From the entries below, reproduce exactly the line containing "Scientist: The target", the line containing "Folding the sequences", and every line in between, with nothing added.
++++ The input ++++
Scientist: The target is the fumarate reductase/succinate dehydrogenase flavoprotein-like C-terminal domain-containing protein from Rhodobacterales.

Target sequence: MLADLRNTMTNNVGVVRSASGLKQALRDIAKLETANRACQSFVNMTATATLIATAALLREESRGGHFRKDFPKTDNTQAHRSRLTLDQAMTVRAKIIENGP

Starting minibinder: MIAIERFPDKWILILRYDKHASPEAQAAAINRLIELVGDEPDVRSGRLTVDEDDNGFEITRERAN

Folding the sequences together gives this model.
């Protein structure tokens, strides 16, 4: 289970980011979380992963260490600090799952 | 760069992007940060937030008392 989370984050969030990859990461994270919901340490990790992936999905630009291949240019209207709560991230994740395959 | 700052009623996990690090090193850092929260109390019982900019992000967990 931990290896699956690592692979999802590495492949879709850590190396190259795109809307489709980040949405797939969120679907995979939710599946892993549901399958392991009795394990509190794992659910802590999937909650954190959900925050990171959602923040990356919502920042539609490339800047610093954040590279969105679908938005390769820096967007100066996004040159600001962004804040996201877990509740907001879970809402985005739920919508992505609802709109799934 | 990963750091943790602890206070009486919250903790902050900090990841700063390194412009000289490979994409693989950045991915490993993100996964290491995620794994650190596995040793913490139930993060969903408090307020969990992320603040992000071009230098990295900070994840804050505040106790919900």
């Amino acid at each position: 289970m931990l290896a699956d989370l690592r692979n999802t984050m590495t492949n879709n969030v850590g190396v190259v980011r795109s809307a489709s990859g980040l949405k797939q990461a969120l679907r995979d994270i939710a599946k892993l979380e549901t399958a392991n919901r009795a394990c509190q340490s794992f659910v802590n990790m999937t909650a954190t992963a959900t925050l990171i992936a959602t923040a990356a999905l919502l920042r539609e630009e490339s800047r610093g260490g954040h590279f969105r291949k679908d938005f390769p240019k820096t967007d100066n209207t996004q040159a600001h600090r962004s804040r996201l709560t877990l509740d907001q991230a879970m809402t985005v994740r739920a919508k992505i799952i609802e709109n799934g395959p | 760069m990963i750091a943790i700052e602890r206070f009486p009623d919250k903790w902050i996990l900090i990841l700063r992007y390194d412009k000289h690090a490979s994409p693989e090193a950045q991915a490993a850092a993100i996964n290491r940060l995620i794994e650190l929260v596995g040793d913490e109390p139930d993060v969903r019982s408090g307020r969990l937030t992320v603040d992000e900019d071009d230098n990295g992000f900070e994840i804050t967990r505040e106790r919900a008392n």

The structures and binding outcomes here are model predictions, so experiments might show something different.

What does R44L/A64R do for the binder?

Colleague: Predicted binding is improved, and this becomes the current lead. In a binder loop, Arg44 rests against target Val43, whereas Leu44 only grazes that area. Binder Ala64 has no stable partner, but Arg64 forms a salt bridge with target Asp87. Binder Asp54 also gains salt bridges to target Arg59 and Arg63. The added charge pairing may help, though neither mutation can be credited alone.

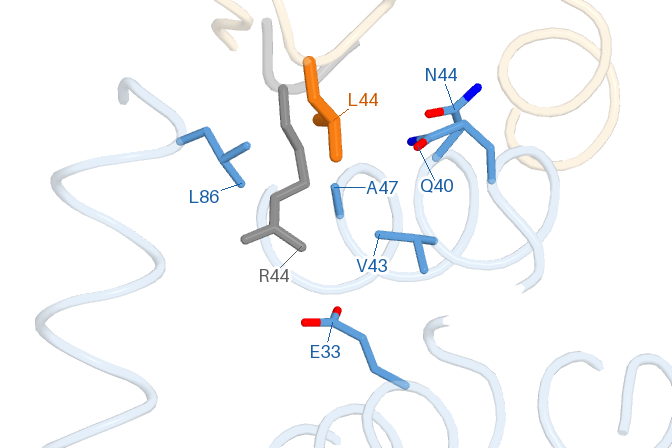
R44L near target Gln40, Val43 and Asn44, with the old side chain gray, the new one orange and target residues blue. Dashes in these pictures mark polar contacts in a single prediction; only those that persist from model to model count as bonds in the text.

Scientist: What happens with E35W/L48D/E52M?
++++
++++ The input ++++
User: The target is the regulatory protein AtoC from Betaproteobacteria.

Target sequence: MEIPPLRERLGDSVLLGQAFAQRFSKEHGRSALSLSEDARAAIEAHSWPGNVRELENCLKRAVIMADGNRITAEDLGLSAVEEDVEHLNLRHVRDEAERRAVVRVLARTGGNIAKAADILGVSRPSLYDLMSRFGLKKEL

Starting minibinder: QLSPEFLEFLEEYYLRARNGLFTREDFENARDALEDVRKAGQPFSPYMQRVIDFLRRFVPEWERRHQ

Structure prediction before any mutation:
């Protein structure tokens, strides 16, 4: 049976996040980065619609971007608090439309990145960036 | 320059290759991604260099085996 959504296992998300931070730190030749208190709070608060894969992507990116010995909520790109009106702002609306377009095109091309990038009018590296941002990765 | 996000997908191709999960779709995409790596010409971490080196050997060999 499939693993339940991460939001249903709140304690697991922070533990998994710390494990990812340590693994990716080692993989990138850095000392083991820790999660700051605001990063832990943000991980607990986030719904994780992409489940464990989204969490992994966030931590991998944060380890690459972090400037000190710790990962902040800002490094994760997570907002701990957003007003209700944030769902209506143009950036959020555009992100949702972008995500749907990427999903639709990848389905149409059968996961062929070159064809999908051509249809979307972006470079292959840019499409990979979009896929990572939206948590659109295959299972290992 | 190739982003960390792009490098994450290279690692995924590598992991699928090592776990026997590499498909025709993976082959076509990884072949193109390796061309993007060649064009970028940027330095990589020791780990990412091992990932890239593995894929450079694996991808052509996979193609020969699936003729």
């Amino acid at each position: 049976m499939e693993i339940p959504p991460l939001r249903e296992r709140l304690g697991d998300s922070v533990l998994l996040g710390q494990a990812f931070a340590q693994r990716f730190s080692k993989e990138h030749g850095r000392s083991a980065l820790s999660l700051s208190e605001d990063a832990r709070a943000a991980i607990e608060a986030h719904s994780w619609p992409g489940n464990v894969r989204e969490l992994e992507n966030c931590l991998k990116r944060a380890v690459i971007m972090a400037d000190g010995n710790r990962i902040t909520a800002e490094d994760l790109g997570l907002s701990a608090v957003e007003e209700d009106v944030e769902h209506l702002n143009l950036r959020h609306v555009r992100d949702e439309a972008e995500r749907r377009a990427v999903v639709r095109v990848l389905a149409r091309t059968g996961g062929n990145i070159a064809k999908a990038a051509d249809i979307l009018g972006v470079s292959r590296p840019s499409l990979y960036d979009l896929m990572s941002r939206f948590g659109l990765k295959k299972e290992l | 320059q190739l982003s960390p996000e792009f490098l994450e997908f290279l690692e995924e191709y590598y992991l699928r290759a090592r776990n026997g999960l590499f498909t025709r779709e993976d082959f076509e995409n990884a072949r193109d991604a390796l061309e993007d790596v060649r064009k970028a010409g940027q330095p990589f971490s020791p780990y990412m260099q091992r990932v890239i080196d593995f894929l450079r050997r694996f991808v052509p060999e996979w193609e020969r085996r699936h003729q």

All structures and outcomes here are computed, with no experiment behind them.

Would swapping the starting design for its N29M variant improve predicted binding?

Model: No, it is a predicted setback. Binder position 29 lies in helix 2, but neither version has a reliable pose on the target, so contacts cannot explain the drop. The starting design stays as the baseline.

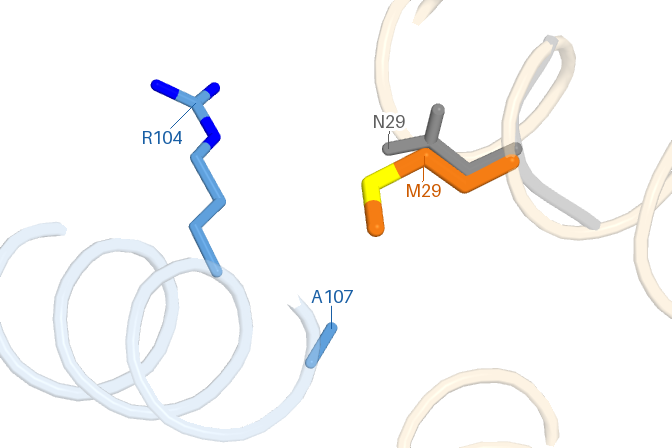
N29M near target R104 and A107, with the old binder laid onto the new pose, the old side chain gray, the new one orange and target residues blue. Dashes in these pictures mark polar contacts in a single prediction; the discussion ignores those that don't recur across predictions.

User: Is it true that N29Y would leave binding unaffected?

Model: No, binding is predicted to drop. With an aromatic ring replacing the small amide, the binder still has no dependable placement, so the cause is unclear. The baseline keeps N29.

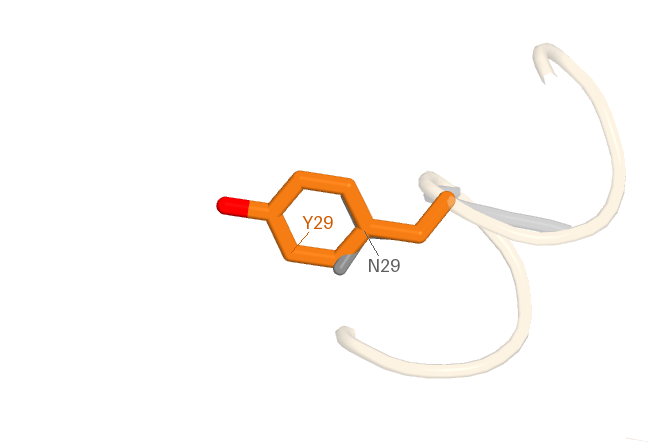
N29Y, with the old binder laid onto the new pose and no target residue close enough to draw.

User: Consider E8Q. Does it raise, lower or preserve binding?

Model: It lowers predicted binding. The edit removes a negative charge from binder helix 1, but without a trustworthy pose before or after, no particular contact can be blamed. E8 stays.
++++
# Answer to this problem
Scientist: The target is the fumarate reductase/succinate dehydrogenase flavoprotein-like C-terminal domain-containing protein from Rhodobacterales.

Target sequence: MLADLRNTMTNNVGVVRSASGLKQALRDIAKLETANRACQSFVNMTATATLIATAALLREESRGGHFRKDFPKTDNTQAHRSRLTLDQAMTVRAKIIENGP

Starting minibinder: MIAIERFPDKWILILRYDKHASPEAQAAAINRLIELVGDEPDVRSGRLTVDEDDNGFEITRERAN

Folding the sequences together gives this model.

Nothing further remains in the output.